> [TASK] For the word "charge", state how many lines of the records include it, with no other text.

==== DATA FOR THIS TASK ====

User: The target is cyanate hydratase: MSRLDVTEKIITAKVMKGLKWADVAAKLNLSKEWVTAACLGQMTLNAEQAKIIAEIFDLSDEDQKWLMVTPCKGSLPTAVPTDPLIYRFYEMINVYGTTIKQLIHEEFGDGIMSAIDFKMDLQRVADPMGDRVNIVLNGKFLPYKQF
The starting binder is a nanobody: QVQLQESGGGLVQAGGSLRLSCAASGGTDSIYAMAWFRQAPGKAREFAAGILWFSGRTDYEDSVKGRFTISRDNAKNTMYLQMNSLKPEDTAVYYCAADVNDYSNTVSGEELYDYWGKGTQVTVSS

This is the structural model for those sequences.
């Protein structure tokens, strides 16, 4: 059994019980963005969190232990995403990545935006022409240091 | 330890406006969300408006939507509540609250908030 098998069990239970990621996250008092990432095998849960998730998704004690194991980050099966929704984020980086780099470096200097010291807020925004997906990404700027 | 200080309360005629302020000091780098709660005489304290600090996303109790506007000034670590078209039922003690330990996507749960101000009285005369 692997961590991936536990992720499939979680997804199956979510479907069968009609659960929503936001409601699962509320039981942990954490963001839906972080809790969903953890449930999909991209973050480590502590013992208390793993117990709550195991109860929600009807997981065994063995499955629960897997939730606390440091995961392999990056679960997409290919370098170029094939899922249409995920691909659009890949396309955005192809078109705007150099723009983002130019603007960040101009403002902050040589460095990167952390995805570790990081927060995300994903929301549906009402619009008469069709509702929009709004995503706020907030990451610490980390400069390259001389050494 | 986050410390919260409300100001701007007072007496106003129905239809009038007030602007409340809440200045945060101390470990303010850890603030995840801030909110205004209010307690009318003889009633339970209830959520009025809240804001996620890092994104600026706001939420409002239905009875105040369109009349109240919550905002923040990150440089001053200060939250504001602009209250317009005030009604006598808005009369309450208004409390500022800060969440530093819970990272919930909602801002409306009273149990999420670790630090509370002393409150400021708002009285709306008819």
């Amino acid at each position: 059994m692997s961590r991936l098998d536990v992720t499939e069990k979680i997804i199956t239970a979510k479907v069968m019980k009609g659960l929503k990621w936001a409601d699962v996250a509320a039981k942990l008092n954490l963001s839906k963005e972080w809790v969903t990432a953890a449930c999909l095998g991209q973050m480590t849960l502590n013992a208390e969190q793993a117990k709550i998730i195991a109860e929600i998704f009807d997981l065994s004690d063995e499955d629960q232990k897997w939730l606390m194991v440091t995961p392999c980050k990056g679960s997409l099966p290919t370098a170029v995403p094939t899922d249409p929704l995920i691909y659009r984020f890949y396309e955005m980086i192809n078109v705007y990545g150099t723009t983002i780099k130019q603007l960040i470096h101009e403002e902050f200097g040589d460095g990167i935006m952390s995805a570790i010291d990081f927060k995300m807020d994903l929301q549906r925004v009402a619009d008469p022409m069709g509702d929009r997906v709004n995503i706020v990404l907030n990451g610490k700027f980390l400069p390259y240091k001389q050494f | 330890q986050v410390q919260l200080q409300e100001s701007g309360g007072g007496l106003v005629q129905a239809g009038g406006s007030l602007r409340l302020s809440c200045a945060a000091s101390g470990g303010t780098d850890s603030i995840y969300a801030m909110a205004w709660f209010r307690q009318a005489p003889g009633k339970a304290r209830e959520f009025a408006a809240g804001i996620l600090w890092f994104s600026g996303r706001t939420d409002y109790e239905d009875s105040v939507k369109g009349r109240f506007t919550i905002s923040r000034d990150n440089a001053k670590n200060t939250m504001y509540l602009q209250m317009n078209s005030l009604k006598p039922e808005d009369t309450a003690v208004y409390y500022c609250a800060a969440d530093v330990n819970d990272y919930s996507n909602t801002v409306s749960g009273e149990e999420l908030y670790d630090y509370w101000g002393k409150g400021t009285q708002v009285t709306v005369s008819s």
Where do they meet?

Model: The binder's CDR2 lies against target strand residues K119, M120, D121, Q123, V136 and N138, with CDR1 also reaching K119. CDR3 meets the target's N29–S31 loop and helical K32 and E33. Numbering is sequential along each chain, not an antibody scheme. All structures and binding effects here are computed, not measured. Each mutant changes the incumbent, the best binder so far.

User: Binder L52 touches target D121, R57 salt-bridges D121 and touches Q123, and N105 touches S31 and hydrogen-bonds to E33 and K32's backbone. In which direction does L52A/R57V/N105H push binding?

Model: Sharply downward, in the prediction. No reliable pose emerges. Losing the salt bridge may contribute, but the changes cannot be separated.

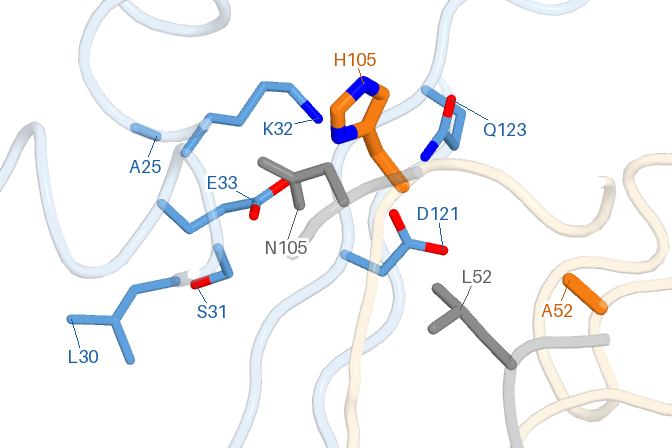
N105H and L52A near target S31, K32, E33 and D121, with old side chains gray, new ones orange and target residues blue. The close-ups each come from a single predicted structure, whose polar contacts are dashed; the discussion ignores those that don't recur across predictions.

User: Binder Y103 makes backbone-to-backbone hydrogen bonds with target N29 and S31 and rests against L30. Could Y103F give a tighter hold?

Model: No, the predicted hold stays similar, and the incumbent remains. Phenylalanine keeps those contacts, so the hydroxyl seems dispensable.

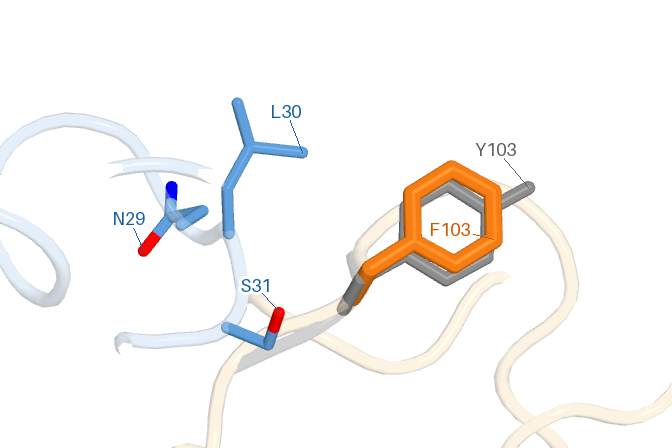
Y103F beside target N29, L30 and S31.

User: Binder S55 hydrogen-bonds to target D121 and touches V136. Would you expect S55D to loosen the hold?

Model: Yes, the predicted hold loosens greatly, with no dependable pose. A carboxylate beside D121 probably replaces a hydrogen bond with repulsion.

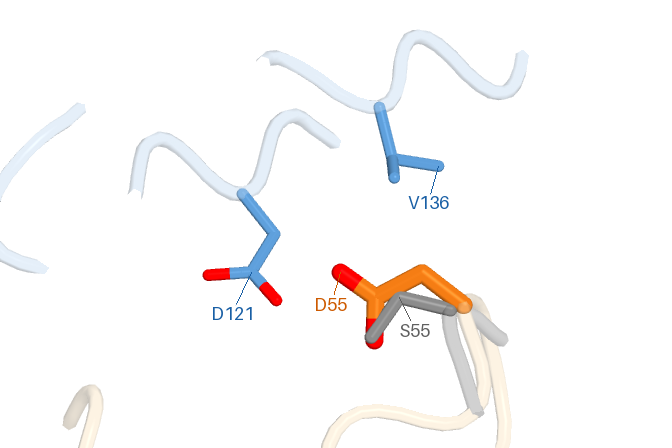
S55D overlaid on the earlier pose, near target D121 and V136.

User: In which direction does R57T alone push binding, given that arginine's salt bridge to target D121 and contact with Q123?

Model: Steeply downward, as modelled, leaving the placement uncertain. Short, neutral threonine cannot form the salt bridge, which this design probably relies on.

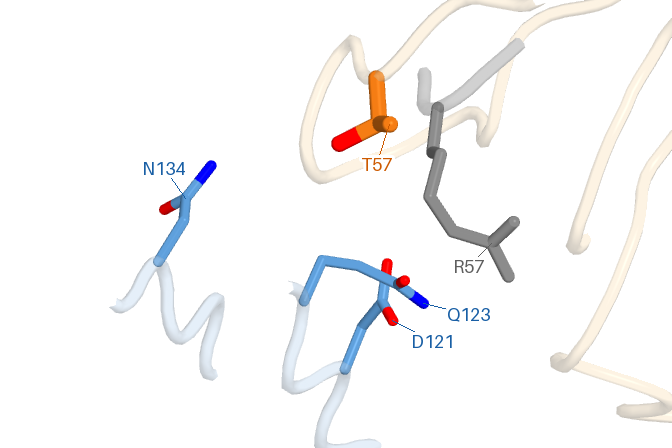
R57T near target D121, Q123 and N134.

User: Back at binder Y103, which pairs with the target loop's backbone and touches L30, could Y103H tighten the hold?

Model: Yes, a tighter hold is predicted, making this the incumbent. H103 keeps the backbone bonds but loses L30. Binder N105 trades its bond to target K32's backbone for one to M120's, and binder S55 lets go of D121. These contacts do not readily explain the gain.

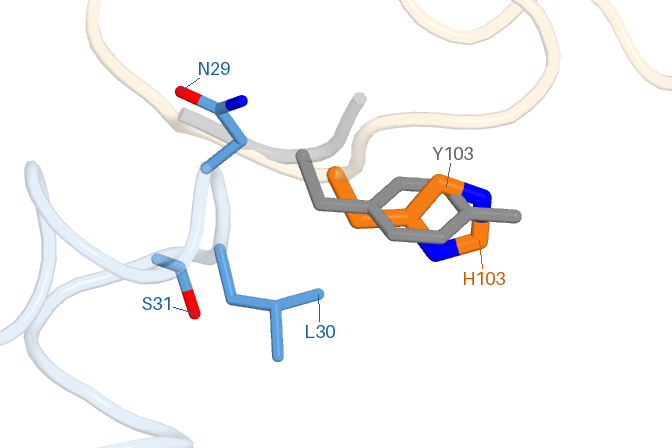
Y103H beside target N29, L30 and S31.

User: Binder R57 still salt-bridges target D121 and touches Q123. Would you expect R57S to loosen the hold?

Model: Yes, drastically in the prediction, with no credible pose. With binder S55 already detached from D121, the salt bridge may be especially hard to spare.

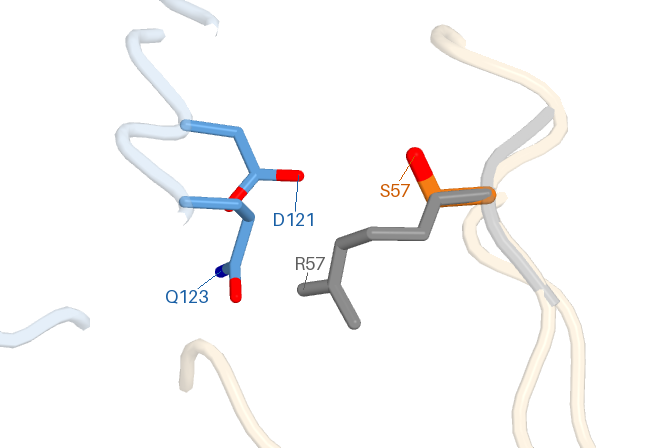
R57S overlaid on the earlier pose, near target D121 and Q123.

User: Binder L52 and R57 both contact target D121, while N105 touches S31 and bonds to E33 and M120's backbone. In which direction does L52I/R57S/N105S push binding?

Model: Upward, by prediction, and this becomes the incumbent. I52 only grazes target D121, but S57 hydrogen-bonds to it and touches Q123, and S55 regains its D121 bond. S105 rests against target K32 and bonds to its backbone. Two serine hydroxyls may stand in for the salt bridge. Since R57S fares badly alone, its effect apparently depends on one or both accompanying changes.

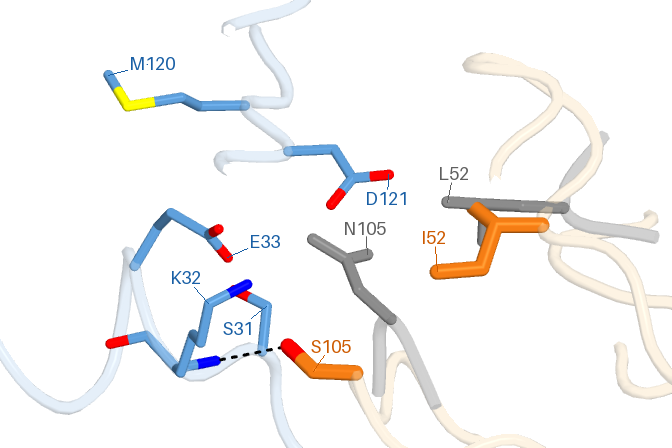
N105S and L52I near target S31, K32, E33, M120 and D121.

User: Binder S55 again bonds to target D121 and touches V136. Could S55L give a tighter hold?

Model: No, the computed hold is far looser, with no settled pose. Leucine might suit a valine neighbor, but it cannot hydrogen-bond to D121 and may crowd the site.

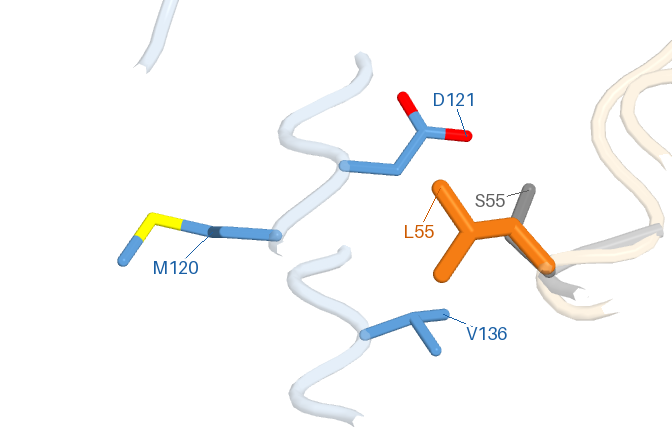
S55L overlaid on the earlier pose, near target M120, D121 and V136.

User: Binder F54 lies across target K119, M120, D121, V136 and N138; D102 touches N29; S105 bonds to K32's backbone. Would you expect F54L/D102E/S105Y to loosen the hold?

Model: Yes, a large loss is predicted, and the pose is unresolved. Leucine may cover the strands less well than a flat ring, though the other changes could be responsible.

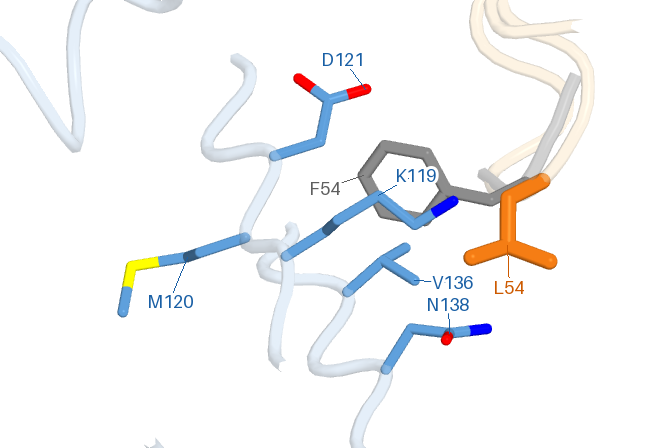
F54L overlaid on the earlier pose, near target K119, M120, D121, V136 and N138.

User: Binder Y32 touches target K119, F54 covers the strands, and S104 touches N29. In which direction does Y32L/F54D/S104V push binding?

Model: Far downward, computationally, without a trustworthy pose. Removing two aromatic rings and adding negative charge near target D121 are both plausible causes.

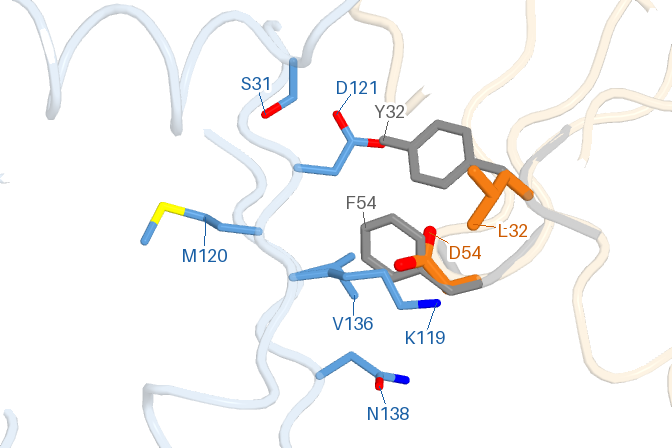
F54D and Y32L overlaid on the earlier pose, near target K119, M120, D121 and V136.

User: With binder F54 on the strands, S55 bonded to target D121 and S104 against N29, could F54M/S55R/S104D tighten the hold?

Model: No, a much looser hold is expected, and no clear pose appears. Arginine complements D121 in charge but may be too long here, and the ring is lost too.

====

> [FINISHED TASK] 2